Моя установка очень простая — память. Беспамятство сегодняшнего дня — очень тревожная история. Никто не понимает, где он и кто. Дружно маршируют и кричат, что они русские, не понимая, что это значит. Кино, литература, вообще любые проявления культуры, как раз служат памяти. С ней мы и работаем. Другое дело, что в нашем случае берутся писатели, киноязык. В стране не было своего Нюрнбергского процесса и уже никогда не будет. Сегодняшний день загоняет в тупик, это от беспамятства. Ничто так не обезличивает трагедию как бюрократический язык. И ничто не является большей трагедией, чем бюрократизация языка. Отразить же трагедию масс возможно только через отдельно взятого человека. Проговаривать это все следует непременно.
Ведь кто такие люди без роду и племени? Варвары! Мы превращаемся в них. Мы уже под их властью. Наша страна, города ими захвачены. Это не плохо и не хорошо. Я очень люблю общаться с людьми старше себя, особенно с теми, кому за 80, могу слушать и слушать. Это, конечно, банально и даже пошло звучит, что наша задача сводится к простым вещам. Эпоха такая, что надо начинать заново, продолжая давнее, вместе с тем.

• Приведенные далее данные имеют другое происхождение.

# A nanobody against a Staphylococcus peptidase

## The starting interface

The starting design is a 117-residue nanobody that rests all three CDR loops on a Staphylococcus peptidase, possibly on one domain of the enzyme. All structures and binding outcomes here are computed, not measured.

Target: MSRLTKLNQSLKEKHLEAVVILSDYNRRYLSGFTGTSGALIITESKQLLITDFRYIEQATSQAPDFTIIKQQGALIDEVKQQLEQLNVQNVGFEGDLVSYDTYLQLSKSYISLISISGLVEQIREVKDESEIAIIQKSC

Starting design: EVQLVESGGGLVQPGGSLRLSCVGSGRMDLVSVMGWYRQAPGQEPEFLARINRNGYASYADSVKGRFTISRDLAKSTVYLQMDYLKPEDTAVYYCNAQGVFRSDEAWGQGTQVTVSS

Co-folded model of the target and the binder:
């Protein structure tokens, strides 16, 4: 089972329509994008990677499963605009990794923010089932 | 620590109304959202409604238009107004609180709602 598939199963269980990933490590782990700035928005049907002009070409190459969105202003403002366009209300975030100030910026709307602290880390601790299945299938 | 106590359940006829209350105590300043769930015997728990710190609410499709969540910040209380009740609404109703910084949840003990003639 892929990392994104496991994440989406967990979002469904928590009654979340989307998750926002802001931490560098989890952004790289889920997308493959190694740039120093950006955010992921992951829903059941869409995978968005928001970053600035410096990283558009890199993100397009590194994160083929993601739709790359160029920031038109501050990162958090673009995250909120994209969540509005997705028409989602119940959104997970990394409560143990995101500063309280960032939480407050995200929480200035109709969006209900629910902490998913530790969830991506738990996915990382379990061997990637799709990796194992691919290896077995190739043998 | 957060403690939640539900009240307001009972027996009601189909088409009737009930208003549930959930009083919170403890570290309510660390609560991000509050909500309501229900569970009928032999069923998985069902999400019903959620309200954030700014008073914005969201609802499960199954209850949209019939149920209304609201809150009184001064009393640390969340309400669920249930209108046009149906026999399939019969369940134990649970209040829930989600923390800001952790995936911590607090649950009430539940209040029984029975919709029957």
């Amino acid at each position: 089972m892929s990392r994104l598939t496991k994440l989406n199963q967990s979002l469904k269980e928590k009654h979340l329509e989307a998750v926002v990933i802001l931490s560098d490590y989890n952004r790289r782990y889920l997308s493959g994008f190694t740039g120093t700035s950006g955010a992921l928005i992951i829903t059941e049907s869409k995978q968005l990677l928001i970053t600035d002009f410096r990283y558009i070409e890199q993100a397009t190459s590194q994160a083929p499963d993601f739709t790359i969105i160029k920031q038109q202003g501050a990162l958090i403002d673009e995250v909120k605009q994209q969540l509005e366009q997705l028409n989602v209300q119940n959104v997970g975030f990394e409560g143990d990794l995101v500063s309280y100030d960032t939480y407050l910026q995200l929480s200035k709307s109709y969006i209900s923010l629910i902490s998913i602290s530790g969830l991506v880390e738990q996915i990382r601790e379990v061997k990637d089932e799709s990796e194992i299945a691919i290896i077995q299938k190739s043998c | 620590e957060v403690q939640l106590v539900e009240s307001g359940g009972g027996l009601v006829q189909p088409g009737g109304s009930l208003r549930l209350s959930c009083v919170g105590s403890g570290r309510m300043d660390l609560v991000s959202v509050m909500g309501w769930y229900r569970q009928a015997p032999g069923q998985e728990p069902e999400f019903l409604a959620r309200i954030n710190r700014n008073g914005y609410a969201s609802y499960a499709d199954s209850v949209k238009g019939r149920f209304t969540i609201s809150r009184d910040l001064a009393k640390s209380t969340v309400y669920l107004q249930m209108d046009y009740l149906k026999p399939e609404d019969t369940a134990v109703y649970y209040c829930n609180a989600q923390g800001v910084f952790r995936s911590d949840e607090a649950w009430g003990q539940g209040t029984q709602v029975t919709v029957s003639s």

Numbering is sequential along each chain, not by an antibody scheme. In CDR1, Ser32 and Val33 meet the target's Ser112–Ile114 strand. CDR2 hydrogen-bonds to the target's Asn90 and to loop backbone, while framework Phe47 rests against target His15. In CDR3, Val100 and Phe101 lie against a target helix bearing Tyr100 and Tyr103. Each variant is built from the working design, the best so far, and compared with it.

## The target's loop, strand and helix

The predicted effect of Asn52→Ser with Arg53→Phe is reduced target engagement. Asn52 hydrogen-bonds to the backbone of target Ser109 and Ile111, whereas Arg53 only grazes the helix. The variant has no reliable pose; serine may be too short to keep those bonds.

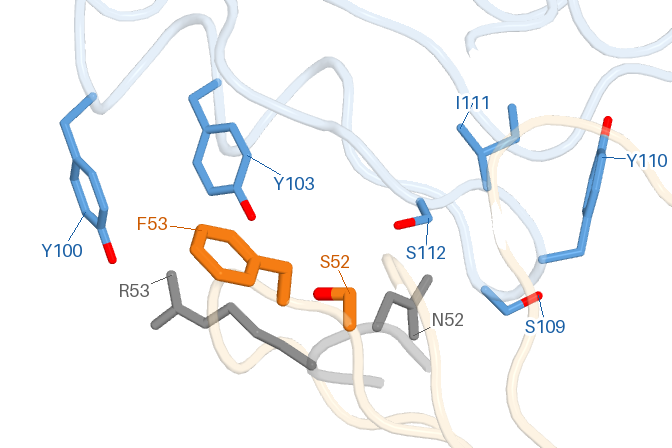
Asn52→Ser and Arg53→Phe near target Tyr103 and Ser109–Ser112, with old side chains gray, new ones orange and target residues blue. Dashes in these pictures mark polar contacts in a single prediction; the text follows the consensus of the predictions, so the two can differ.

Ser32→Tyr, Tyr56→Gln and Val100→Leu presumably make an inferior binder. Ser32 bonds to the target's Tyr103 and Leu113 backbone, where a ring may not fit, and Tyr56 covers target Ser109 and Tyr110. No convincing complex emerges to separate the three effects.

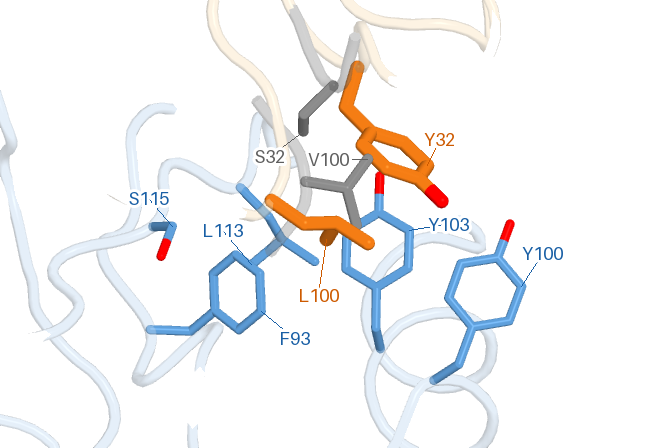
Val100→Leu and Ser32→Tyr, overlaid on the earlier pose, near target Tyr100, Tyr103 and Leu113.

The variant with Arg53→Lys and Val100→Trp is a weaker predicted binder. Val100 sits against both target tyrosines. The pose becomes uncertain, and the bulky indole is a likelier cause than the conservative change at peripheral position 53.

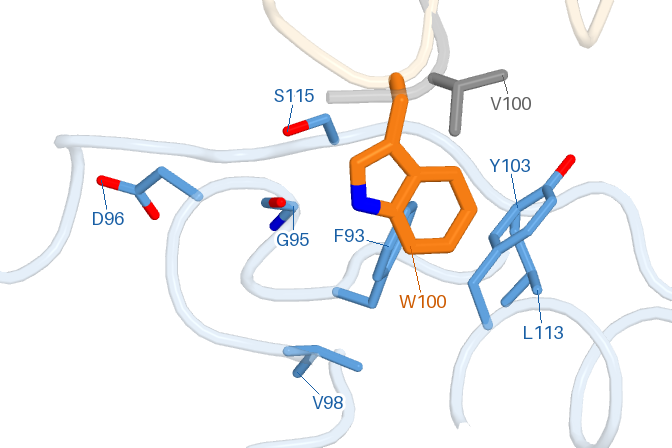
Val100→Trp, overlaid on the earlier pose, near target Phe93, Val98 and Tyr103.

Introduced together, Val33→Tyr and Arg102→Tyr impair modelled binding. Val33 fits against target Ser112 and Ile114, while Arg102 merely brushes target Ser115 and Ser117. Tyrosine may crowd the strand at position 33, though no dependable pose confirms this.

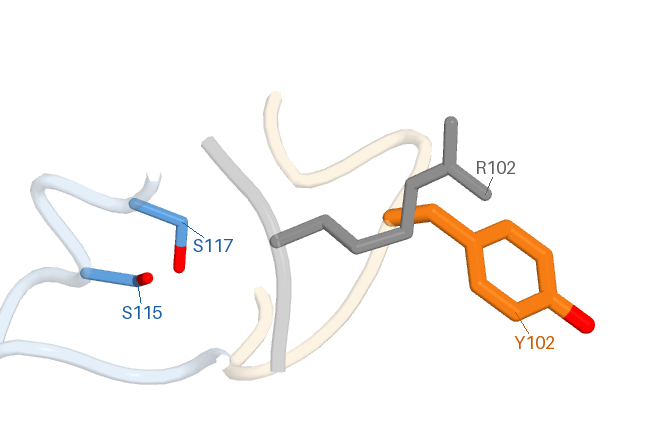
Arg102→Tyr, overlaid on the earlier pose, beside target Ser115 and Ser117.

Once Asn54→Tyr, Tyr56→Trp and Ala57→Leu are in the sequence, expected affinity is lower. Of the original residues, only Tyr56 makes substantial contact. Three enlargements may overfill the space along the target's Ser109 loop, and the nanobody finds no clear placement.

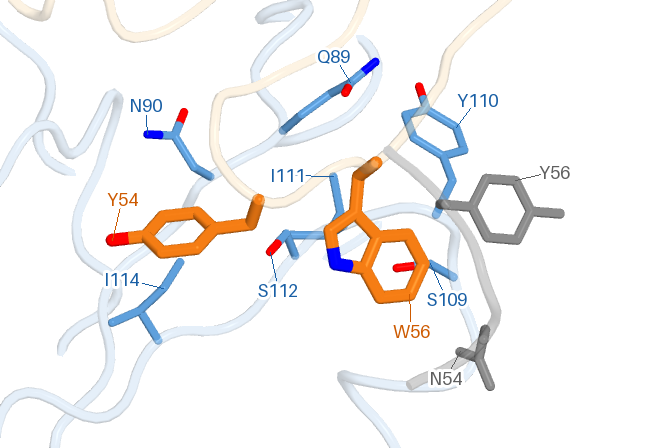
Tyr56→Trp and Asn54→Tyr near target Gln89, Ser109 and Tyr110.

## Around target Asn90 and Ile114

ИА REGNUM: Думаю, культура и память все-таки не угаснут до конца.
Безусловно. И во время Большого террора очаги культуры существовали, но, к сожалению, ни на что не влияли. Роль культуры сейчас сводится к функции, а все что не функция — тлеющие где-то вдали очаги. Всякий тиран первым делом отнимает память, переписывает ее, потому что так легче управлять. А единственный носитель памяти, опыта, и всего остального — культура. Другого ничего нет, и государство, которое занимается, чем угодно, кроме культуры — обречено. В принципе же, единственное, что оно должно, на мой взгляд, делать — законодательно регулировать всякие попытки нарушения взаимодействия между людьми. То есть обязано работать на культуру вообще, а не выборочно. Ведь ничто кроме этой самой культуры не передает ни памяти, ни опыта.